Membrane flow cell setup at SINTEF
Additionally, this process also produced a mix of Li2CO3 and LiOH through evaporative crystallisation, with a purity of almost 90 %, but showing sodium (Na) as the main impurity interfering with the process.
The organic-based membrane electrolysis, developed at TEC and tested on three types of solutions – those produced by the liquid-liquid extraction processes from brines and from spodumene leachates, and the off-specification cathode leachates – achieved up to 95 % Li yield, far beyond the levels established at the beginning of the project. Their tested carbonation method yielded a Li2CO3 with a purity exceeding 99% in the case of off-specification cathode material and spodumene concentrate materials. Not only the Li recovery target has been achieved, but also the solvent used in the former leaching process has been recovered and reused keeping the performance as initially, aiming for a more sustainable and circular process.
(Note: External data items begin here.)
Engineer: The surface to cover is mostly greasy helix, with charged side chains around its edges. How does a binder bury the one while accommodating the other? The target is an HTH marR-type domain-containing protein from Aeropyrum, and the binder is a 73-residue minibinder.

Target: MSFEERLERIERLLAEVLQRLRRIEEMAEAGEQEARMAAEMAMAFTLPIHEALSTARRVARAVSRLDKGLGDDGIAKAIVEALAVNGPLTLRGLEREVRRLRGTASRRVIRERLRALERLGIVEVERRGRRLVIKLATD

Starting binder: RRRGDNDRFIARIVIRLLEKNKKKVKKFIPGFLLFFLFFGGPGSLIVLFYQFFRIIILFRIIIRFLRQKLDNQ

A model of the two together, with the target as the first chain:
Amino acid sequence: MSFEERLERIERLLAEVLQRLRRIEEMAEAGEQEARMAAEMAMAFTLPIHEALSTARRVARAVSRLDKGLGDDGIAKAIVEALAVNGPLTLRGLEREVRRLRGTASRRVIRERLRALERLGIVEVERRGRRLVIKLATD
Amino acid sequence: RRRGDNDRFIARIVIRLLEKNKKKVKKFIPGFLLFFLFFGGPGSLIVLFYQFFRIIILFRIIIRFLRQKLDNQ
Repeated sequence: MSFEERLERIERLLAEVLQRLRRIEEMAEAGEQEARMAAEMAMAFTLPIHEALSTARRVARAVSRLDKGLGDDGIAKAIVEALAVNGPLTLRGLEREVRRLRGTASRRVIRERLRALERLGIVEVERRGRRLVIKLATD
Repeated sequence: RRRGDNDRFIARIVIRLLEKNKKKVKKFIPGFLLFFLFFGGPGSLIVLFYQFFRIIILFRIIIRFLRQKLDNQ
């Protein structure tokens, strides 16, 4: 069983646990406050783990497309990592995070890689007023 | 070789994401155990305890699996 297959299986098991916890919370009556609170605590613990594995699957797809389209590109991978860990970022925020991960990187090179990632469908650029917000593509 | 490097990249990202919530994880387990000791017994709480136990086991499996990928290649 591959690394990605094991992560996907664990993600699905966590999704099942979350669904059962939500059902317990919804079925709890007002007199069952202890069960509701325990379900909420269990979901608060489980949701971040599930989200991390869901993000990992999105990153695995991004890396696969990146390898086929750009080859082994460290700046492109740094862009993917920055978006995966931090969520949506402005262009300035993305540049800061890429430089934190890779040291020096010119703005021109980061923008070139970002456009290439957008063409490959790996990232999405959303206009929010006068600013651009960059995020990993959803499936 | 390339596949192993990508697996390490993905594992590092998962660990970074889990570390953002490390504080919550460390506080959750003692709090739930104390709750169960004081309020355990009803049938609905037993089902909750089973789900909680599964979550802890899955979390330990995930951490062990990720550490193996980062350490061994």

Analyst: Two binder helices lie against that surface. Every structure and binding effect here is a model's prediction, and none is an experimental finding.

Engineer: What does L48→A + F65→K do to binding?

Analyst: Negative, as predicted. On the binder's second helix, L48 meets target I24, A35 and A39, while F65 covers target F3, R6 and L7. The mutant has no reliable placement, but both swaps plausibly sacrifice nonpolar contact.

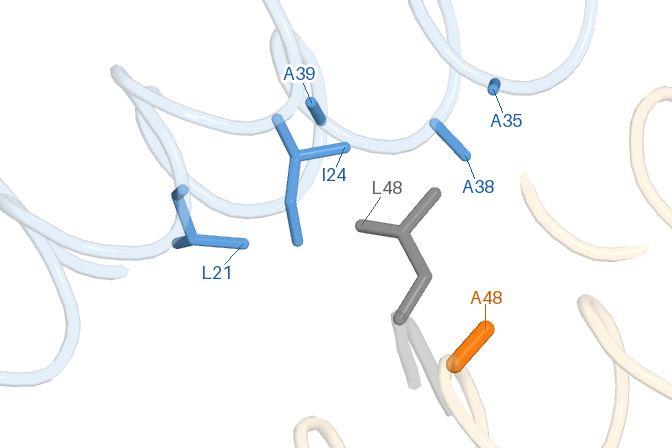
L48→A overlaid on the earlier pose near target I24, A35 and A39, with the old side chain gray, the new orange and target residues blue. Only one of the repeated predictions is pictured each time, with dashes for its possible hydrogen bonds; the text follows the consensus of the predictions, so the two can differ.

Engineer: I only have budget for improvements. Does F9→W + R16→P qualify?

3-chamber Flow cell setup at TECNALIA
The research group at Fraunhofer Institute for Chemical Technology ICT explored a simple, highly scalable method for lithium purification using a combination of Ion Exchange (IE), Reversed Osmosis (RO) and Electrodialysis with bipolar membranes (EDBM) (see figure below). The goal was to recover high-purity lithium carbonate from Lithium-concentrated solutions provided by partners EnBW and KIT. The IE process effectively removed specific impurities (e.g. divalent cations). The significant level of impurities present in the solutions, provided by EnBW, prevented the electrodialysis with bipolar membranes. The EDBM process, applied uniquely on the samples sent by KIT, yielded a 99.89 % purity. However, the yield of the first precipitation step was determined to be around 35 %, highlighting the need for further optimisation in future precipitation cycles.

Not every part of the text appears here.